Unfortunately, sometimes help isn't always that helpful!

When I was *metaphorically* "drowning" recently, I was sent the following "help":

-A casket full of "Happy Pills" from a doctor. They made me feel better, but also panic. They didn't solve any problems, just made me feel more comfortable floating in the choppy waters for a limited time.

-A flotation ring with the words: "How does it make you feel?" written around the circumference. This was "thrown" to me by a therapist. This aid soon sank (it *metaphorically* had a hole in it, so was therefore no practical use what-so-ever). It also didn't solve any problems in a sensible, practical way.

-At my first school, I was "thrown" a deflated life jacket that said:
"You'll never amount to anything because you have AS and social difficulties."
That promptly "sank". A belief like that wasn't even worth holding on to. Even if they did call me "special", I knew it wasn't meant as a compliment.


This is why learning personal survival "at sea" is so important!
You can't always rely on other people to rescue you or throw you the right (practical) aids from some underfunded "rust bucket"!


fiddlerpianist wrote:
AmberEyes wrote:
It also seems bizarre also that there's no objective physical test for this medical diagnosis. That point made me feel very skeptical about the whole thing, but I still think that there must be something to all of this.
Science isn't there yet, though I don't know if it ever will be. Also, syndromes by themselves are not really objective.
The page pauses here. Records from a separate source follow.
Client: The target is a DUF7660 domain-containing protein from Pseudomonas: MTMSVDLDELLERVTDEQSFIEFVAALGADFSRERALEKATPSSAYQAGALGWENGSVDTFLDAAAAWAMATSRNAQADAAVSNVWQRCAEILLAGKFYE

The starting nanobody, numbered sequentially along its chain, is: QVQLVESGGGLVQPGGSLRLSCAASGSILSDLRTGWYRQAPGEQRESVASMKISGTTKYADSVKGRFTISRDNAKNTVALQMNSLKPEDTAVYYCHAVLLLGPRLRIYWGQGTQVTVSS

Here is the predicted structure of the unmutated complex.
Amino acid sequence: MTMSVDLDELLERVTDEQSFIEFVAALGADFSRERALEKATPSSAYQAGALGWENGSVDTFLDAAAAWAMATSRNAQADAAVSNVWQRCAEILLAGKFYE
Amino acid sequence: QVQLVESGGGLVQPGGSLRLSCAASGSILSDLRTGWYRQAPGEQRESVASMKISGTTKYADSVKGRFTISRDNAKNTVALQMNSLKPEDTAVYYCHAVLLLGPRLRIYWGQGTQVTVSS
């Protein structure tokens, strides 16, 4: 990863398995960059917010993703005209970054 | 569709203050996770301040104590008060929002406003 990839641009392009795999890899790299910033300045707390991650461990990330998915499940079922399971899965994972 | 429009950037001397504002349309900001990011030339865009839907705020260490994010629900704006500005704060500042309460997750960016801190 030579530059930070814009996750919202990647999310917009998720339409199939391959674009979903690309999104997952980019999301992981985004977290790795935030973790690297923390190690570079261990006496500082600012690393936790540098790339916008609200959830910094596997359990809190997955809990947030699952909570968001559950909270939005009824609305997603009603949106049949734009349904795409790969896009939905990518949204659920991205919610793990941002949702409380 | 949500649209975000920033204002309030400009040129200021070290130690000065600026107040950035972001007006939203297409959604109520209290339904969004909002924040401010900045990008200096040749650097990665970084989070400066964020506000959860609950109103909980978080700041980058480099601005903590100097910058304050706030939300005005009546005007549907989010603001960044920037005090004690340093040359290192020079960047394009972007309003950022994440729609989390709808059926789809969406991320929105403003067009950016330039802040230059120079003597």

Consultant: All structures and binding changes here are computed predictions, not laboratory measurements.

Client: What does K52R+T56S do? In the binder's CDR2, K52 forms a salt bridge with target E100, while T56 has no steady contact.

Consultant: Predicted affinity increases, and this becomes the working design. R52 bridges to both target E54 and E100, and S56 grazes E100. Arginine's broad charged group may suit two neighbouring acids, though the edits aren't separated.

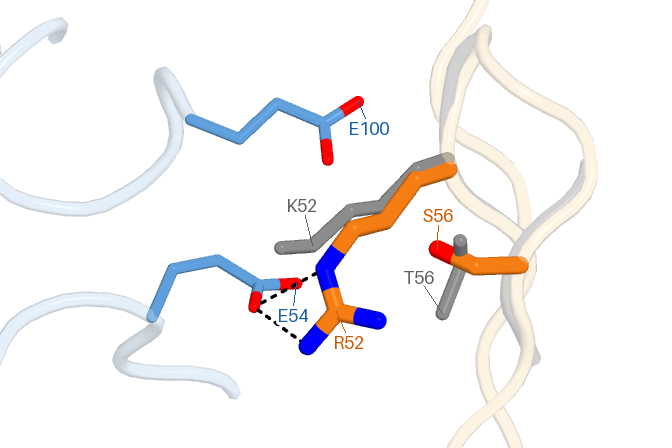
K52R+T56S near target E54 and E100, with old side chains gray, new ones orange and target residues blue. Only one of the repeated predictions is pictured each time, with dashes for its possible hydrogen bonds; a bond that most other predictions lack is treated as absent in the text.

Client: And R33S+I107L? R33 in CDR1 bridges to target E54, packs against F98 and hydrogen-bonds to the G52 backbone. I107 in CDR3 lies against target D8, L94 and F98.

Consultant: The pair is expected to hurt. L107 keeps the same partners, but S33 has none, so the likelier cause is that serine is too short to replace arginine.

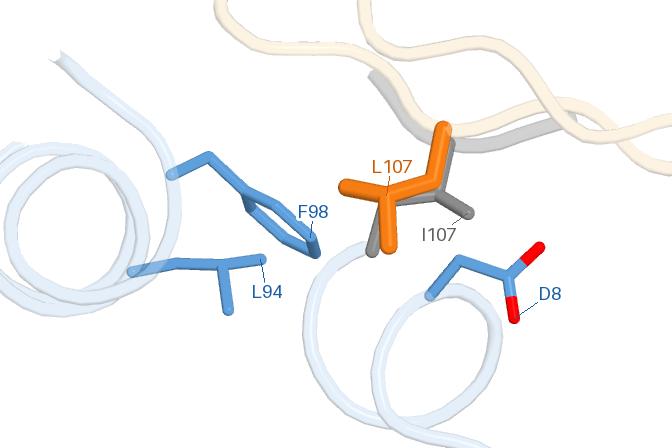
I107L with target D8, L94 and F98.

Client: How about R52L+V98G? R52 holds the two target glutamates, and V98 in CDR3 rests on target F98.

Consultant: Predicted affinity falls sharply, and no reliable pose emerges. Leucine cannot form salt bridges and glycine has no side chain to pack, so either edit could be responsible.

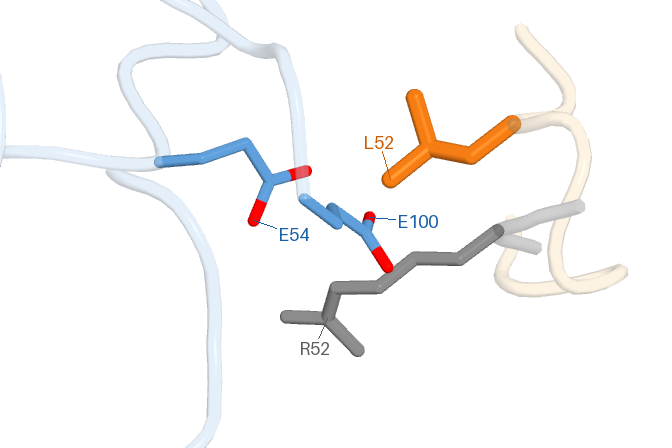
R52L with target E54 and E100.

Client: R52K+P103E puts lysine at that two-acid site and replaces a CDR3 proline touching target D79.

They are simply a grouping of symptoms together, sometimes without a known cause.


Williams, Downs and Fragile X are syndromes with known identifiable genetic causes and markers. Those are objective and can be proven by physical tests, so it is possible to define syndromes in this way.

The thing is, I believe that there may be many distinct genetic conditions currently under the umbrella of "Aspergers" because the definition itself and the genetics involved may be diffuse and polygenetic. Perhaps the definition at the moment is more cultural with traits spread throughout the population.

From anecdotal experience, and what I've seen on this site, I believe that there is a physical phenotype for a genetic condition that's currently under the name of "Aspergers". I also wonder if there's a connection between AS and myopia in some people because I've noticed this with other genetic conditions. I'm not an expert on this, I've just studied very basic genetics/biology. There may even be several physical and behavioural phenotypes. There may even be people in between phenotypes who have both NT and AS temperaments/characteristics. There may be many capable people "object orientated" minds out there.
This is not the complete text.